■ What you should do:
Beginning at the top of the listing, repeat each line exactly until the line with "Predicted complex (target, then" has been repeated too.

■ Source material:
=====

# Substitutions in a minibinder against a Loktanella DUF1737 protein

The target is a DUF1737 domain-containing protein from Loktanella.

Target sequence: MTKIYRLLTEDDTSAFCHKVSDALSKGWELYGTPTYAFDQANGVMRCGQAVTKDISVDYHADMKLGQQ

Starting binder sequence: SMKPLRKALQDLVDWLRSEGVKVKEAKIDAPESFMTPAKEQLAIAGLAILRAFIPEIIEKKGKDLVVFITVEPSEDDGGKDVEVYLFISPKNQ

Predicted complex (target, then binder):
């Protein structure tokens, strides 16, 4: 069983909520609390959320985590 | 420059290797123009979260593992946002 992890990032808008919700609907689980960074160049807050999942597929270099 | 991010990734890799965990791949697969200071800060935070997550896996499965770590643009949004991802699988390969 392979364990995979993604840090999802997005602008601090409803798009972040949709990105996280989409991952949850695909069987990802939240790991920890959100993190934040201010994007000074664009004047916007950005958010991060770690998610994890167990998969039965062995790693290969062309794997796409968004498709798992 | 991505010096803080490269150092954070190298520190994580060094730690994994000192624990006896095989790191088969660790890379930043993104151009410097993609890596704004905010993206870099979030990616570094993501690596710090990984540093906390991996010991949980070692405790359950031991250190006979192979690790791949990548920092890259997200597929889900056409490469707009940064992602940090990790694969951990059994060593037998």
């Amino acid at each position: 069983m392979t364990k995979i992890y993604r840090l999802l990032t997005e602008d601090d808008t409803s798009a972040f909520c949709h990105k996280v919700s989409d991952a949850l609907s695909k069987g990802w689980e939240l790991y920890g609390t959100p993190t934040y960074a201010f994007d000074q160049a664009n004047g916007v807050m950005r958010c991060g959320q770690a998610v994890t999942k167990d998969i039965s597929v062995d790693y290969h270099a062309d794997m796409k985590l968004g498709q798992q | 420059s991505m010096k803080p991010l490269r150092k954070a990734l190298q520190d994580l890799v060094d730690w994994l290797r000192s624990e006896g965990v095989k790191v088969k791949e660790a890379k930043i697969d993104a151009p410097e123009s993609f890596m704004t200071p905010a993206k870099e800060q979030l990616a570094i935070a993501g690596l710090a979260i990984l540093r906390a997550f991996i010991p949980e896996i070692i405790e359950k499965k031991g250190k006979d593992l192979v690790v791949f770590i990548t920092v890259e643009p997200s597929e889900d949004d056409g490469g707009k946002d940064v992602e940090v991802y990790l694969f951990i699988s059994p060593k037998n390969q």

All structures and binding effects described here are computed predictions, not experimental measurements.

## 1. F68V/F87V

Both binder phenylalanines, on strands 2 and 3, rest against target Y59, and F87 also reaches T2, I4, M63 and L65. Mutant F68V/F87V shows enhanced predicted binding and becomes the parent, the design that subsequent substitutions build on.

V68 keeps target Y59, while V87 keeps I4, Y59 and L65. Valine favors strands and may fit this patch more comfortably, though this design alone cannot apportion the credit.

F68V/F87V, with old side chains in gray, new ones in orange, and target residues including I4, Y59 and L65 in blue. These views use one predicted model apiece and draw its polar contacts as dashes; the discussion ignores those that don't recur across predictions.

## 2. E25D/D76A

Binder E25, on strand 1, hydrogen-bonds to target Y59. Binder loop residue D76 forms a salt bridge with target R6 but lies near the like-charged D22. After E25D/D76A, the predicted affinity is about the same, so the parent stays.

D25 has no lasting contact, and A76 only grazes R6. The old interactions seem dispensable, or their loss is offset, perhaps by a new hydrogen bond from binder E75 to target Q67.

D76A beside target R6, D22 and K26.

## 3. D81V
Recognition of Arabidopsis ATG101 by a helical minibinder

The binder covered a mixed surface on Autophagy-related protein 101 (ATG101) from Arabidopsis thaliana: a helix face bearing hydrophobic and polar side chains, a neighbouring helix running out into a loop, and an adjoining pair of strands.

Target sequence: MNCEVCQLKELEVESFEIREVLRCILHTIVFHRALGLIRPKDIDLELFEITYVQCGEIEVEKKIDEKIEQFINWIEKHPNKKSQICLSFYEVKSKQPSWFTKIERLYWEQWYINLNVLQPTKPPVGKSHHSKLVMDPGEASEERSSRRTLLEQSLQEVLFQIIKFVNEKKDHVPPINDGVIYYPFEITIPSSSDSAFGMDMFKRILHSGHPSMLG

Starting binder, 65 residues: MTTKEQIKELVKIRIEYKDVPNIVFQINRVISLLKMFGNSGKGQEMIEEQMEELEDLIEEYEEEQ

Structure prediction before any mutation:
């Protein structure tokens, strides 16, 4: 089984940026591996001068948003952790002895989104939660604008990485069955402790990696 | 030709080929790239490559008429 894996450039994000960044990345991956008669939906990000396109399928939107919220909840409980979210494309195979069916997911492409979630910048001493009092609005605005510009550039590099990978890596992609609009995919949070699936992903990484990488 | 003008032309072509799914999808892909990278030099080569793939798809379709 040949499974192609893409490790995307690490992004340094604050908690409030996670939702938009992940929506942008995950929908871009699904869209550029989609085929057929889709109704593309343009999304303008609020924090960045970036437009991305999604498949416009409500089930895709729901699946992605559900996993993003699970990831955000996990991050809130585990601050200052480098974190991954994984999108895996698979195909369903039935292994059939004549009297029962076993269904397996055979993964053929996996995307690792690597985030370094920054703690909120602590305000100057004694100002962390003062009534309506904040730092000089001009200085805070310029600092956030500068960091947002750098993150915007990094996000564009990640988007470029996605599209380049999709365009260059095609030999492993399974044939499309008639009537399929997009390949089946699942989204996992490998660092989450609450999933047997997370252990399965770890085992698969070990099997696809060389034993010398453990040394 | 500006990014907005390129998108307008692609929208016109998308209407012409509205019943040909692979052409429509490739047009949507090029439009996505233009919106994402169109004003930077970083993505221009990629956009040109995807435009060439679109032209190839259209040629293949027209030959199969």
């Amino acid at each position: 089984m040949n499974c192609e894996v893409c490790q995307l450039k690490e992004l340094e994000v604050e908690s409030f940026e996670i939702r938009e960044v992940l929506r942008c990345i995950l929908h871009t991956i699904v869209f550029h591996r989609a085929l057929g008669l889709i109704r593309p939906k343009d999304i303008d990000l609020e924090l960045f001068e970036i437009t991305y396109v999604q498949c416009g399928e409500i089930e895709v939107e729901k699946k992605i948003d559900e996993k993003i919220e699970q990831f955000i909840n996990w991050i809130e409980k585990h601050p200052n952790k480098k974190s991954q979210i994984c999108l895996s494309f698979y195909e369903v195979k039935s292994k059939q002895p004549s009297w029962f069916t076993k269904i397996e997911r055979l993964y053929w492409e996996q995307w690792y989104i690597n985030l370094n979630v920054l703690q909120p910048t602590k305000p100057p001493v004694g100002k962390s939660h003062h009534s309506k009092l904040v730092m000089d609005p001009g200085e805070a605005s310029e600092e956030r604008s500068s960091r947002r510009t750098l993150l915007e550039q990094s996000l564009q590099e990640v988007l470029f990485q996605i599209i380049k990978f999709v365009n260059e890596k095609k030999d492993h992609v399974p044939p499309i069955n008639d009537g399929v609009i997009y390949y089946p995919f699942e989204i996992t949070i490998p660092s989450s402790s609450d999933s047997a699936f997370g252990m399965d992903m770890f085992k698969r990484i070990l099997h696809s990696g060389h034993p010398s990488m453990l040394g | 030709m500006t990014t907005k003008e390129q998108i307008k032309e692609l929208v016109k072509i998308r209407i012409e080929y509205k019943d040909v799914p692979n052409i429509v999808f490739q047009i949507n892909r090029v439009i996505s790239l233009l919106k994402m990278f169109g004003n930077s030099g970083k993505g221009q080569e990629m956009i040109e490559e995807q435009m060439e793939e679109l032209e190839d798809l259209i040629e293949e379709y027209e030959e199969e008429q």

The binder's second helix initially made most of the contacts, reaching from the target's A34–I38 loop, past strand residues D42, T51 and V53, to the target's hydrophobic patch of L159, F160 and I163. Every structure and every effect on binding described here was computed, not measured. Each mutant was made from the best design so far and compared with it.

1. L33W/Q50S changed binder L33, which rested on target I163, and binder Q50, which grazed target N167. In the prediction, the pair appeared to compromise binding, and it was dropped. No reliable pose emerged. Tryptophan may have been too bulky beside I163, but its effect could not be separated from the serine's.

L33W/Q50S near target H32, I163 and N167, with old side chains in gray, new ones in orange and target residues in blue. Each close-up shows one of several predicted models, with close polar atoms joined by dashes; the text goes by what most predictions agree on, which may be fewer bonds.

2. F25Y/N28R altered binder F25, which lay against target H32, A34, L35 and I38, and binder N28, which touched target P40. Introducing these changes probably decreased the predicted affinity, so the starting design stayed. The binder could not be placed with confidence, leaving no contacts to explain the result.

=====

■ Task result:
# Substitutions in a minibinder against a Loktanella DUF1737 protein

The target is a DUF1737 domain-containing protein from Loktanella.

Target sequence: MTKIYRLLTEDDTSAFCHKVSDALSKGWELYGTPTYAFDQANGVMRCGQAVTKDISVDYHADMKLGQQ

Starting binder sequence: SMKPLRKALQDLVDWLRSEGVKVKEAKIDAPESFMTPAKEQLAIAGLAILRAFIPEIIEKKGKDLVVFITVEPSEDDGGKDVEVYLFISPKNQ

Predicted complex (target, then binder):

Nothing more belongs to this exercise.